ACTIVITY:
Filter the data for lines with the word "complex", then copy every line so identified.

══ DATA TO EXAMINE

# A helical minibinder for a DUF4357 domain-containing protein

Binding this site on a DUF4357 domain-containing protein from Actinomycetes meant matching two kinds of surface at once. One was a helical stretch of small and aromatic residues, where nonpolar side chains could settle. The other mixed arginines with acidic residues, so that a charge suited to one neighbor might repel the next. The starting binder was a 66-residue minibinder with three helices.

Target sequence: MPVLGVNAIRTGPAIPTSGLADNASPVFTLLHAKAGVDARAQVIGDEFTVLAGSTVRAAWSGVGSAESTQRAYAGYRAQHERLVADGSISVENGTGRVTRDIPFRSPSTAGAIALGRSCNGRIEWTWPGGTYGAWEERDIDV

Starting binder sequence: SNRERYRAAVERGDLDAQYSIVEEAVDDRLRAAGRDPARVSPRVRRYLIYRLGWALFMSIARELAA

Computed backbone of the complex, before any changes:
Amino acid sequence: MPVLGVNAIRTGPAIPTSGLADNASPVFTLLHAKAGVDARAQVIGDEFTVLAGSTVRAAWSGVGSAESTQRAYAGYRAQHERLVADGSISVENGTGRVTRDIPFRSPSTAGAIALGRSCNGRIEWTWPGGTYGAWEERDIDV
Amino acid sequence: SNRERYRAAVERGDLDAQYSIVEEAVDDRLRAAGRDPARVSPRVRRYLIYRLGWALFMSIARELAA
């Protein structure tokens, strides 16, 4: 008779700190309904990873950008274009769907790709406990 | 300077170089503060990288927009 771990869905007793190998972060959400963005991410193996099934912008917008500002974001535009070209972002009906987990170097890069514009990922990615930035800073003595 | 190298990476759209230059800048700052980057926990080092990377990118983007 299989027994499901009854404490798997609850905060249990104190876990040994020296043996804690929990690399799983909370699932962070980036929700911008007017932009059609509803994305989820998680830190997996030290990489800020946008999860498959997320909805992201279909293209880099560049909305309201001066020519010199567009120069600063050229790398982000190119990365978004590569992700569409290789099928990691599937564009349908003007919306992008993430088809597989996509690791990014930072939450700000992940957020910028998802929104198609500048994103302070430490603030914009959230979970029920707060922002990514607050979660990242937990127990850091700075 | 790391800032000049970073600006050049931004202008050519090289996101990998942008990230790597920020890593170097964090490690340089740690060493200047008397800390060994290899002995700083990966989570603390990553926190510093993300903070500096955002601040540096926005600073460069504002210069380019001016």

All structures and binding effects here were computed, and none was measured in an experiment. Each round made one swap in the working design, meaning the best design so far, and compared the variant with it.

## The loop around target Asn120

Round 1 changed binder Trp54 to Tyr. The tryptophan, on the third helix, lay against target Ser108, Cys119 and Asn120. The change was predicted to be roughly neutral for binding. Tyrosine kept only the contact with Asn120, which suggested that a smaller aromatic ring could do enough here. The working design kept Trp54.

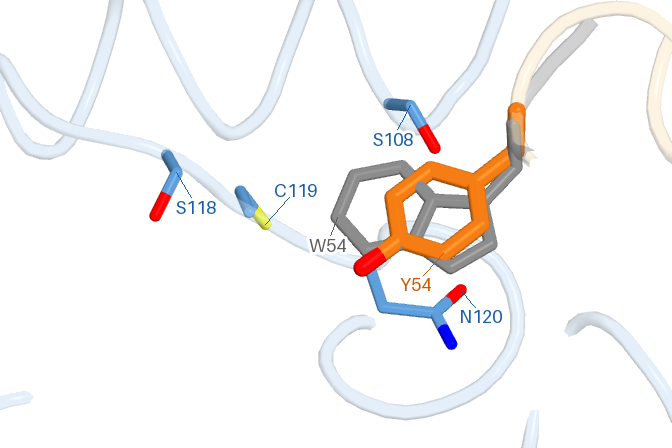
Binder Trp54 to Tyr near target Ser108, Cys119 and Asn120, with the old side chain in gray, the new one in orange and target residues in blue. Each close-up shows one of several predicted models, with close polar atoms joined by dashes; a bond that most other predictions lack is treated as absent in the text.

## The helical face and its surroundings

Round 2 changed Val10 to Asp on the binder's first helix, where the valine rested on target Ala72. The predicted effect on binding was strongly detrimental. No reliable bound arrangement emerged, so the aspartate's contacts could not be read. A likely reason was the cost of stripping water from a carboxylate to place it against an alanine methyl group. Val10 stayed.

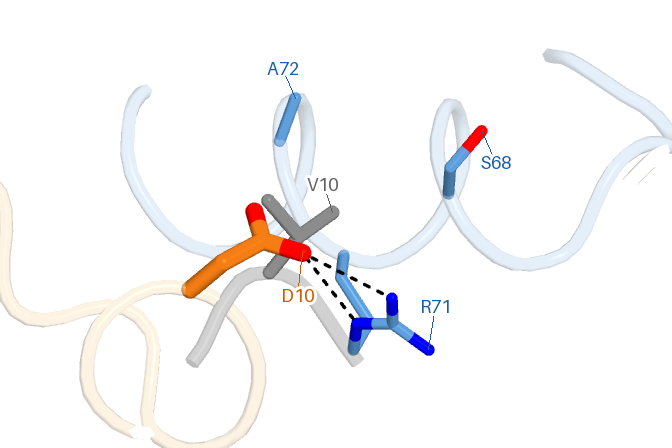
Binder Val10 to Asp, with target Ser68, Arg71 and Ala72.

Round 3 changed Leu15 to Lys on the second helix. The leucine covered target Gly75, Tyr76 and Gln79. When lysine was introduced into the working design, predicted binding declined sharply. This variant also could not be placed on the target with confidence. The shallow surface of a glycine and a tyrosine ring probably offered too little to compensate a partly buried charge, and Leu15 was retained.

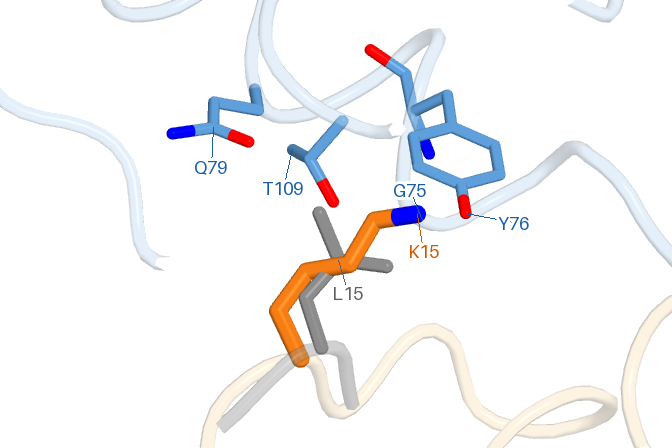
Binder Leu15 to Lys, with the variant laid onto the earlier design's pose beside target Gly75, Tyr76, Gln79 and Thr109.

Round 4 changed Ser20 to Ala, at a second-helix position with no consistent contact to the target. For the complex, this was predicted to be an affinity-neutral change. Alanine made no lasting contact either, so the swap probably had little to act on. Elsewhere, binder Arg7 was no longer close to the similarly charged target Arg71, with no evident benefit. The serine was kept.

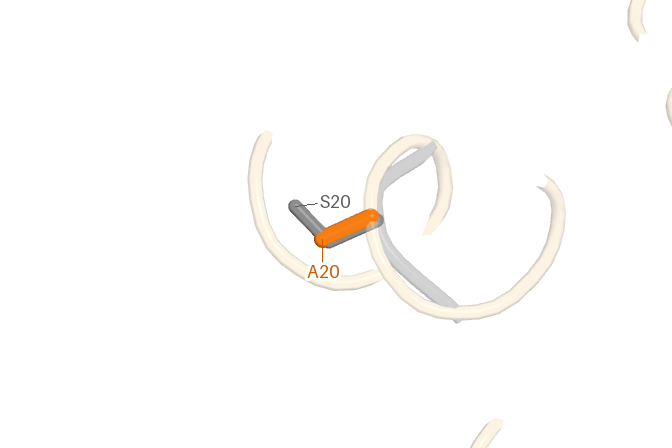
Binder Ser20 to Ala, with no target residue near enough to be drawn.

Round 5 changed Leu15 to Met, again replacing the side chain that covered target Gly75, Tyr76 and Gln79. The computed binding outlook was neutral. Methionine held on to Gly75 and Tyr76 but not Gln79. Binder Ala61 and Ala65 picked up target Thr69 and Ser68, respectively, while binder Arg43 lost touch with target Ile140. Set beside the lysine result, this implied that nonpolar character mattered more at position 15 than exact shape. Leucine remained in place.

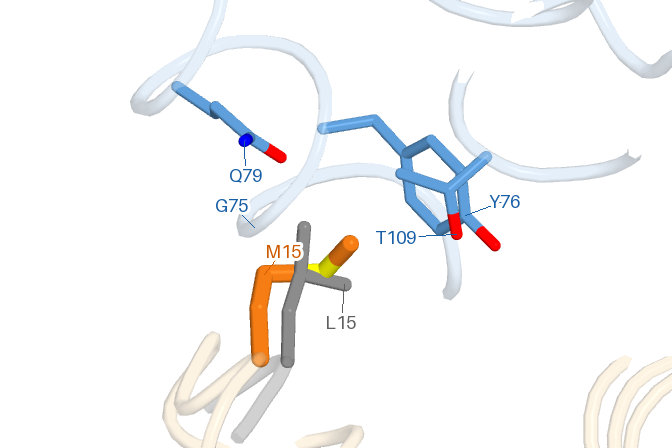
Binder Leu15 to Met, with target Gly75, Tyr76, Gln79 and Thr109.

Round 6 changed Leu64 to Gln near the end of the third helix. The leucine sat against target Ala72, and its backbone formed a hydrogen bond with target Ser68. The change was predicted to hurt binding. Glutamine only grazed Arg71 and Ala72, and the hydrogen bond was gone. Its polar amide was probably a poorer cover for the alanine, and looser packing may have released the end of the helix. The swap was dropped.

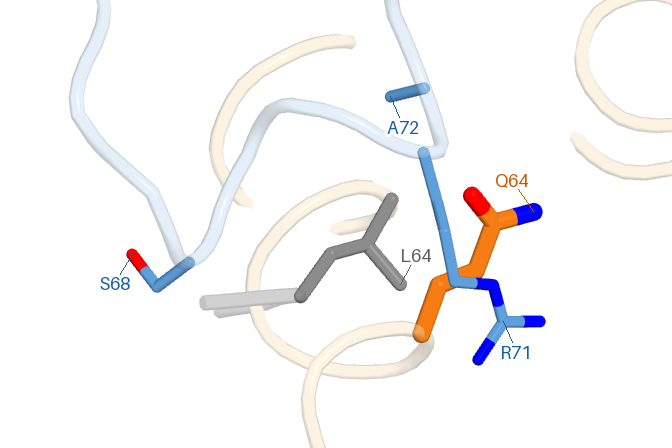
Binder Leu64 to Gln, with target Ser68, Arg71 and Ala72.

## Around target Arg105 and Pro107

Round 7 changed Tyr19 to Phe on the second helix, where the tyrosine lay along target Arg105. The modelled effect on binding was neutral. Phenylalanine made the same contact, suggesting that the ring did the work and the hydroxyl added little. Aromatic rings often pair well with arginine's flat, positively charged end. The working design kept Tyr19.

════

RESULT BELOW:
Computed backbone of the complex, before any changes:
Round 4 changed Ser20 to Ala, at a second-helix position with no consistent contact to the target. For the complex, this was predicted to be an affinity-neutral change. Alanine made no lasting contact either, so the swap probably had little to act on. Elsewhere, binder Arg7 was no longer close to the similarly charged target Arg71, with no evident benefit. The serine was kept.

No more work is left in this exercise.